It was the first alternative investment manager to go public back in 2007; its asset base has more than doubled from its pre-IPO stages; it invests its private equity pool in distressed real estate debt, senior living facilities, and railroad companies; and it was recently acquired by SoftBank for $3.3 billion.
The firm is Fortress Investment Group, and for the past two decades, the firm as acted as a conduit of finance, allocating capital through buy, and sell-side acquisitions. The multi-billion dollar purchase was initiated by Masayoshi Son- principal of the SoftBank Group Corporation, and Rajeev Misra- derivatives expert, and investment strategist for SoftBank.
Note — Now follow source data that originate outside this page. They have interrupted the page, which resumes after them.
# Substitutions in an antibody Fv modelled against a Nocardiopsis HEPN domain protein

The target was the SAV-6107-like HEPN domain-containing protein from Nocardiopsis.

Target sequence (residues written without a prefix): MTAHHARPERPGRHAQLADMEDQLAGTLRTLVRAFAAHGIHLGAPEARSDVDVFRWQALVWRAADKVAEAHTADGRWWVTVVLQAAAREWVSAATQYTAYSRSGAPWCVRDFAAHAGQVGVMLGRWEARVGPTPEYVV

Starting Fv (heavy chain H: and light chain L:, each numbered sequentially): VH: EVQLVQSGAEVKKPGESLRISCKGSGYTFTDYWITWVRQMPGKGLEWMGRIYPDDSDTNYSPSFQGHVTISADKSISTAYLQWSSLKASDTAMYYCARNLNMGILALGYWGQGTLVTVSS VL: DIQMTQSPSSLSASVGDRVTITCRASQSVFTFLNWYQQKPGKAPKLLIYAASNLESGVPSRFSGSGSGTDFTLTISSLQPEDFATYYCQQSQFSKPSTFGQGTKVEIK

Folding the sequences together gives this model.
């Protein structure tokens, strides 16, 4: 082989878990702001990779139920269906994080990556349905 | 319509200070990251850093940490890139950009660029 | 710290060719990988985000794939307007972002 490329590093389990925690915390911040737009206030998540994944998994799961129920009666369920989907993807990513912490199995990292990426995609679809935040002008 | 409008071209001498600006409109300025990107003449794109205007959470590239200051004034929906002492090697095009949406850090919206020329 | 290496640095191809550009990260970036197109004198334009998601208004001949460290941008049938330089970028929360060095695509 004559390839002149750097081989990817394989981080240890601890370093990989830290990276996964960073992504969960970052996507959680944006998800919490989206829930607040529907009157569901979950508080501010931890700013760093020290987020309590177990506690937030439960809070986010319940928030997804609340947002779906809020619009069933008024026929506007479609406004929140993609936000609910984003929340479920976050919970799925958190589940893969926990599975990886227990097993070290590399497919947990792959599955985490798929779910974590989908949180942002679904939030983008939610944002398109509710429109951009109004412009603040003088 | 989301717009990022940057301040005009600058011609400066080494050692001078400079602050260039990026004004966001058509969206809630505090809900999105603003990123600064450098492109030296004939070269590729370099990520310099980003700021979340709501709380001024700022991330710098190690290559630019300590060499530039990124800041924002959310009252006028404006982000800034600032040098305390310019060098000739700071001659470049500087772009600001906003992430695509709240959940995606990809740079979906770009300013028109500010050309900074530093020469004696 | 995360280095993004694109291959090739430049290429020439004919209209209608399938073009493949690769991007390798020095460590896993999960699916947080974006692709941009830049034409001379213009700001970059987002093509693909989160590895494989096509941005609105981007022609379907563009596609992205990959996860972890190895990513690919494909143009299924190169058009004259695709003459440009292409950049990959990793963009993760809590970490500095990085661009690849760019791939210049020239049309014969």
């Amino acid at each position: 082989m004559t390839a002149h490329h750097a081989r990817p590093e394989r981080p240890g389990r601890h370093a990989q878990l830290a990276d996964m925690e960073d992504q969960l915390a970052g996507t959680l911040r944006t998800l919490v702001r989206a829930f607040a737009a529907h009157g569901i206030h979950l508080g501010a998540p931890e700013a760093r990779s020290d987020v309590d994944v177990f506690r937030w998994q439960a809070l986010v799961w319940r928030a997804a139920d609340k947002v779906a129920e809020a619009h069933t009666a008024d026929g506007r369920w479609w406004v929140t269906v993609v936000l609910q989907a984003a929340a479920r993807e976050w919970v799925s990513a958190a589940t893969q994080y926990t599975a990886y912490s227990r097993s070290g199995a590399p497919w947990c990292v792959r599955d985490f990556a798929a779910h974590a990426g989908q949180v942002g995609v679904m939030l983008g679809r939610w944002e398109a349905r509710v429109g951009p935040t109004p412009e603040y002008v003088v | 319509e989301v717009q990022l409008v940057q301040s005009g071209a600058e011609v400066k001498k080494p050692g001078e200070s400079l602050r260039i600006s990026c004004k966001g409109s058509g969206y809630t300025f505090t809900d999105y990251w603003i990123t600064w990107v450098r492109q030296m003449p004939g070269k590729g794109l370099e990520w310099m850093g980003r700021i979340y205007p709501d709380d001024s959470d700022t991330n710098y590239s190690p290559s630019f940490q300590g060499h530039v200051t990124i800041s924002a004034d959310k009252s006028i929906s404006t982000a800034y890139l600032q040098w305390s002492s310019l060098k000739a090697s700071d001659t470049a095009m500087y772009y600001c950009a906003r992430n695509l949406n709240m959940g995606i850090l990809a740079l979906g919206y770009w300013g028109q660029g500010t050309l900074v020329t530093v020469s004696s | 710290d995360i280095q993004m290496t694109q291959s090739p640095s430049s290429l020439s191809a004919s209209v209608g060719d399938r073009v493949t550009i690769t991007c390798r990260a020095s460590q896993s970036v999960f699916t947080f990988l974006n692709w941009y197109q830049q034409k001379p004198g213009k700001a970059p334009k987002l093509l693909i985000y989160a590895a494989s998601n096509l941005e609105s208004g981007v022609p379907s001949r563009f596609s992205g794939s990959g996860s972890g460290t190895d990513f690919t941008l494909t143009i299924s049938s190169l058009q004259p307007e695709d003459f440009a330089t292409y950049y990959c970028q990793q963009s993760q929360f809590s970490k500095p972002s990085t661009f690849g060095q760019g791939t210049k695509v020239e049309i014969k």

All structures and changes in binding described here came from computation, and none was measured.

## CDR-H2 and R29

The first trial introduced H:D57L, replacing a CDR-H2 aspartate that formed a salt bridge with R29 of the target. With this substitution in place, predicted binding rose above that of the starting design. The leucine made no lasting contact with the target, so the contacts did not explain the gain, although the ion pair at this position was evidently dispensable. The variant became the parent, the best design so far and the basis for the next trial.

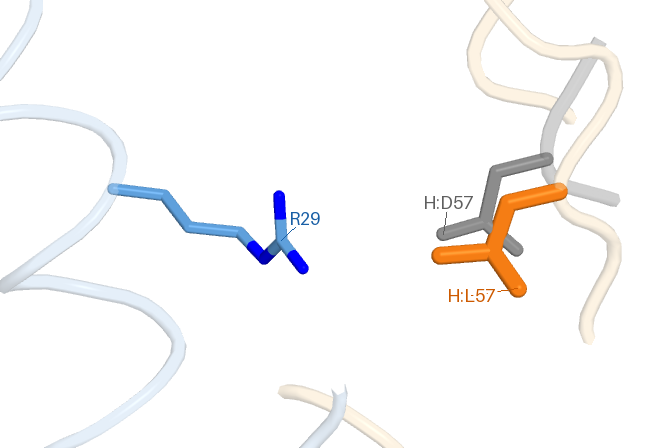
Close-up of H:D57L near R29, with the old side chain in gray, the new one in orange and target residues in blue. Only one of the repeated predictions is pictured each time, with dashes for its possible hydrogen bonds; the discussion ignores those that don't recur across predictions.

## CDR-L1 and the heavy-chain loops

Son, and SoftBank set their sights on Fortress Investment Group after deciding to pool its massive cash reserves into an investment fund for its telecommunication based projects. After briefly working with key decision makers at Fortress, namely Peter Geiger, and Wesley Edens, Rajeev Misra continued his relationship with the team as they sought a buyout.
The deal was a match made in heaven, as both parties heralded the other positively. Peter Briger Jr., and Wesley Edens for my believe in SoftBank’s trajectory and intent with Fortress Investment Group. Both are optimistic in regards to Son’s leadership of SoftBank, and have faith in who they call a “visionary leader”.
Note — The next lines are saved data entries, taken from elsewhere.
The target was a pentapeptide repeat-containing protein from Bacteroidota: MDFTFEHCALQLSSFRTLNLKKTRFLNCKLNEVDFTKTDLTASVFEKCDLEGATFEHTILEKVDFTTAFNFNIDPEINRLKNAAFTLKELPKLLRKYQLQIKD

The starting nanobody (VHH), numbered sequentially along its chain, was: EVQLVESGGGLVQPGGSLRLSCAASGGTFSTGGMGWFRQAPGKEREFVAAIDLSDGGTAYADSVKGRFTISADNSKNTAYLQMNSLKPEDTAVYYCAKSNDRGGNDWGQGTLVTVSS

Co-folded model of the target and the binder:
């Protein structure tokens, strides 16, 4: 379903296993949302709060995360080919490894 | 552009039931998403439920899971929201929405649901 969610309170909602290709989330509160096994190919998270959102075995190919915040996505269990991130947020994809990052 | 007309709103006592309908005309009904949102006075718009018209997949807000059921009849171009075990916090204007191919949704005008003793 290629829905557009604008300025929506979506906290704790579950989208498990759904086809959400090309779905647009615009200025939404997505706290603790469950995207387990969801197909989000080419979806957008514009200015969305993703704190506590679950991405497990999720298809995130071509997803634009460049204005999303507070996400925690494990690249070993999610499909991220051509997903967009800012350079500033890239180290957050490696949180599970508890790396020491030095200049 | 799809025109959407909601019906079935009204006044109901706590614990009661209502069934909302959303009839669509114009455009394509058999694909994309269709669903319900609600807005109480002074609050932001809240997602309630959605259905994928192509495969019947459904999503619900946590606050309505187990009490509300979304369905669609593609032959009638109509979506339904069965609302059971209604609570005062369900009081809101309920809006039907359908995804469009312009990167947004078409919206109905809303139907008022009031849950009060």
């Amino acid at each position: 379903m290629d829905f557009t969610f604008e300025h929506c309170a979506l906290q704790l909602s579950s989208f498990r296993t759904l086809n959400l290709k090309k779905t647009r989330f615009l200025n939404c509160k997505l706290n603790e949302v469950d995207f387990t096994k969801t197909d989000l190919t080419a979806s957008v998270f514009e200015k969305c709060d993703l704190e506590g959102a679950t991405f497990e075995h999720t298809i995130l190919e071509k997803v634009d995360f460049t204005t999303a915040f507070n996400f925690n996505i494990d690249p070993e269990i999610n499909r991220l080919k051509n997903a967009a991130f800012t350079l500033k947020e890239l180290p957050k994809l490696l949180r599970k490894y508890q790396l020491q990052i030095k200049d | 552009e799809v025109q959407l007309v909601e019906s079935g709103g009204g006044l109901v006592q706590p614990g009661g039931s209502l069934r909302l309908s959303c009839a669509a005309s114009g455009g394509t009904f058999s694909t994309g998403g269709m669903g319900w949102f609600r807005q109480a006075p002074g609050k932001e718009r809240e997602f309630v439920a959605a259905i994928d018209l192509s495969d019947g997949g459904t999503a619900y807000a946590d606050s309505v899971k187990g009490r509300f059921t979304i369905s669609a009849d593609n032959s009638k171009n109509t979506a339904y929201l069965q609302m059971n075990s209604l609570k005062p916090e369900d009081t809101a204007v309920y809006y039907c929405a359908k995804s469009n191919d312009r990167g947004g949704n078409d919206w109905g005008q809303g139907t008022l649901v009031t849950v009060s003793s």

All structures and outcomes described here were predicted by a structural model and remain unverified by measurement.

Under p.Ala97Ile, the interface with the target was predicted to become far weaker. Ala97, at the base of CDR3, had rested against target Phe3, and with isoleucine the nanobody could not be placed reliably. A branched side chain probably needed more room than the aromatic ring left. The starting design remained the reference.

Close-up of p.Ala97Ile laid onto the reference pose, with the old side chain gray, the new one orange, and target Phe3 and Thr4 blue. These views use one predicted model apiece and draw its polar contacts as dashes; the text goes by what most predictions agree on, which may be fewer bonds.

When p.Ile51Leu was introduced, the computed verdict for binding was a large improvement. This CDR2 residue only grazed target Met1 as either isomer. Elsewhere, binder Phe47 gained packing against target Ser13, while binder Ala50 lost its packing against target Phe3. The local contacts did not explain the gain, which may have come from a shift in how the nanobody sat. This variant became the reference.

Son echoed this sentiment. He applauded the firm’s broad industry expertise, track record, and level of leadership conducted on behalf of investors.
By its 2007 initial public offering, Fortress Investment Group had approx. $29 billion in capital assets through institutional investments such as pension funds. The firm controlled $17 billion in private equity, $9 billion in hedge funds, and in real estate- $3 billion. Initial stocks made a remarkable debut of $35 a share.
From the time when Fortress burst into public markets, the firm has been impactful in alternative investment management.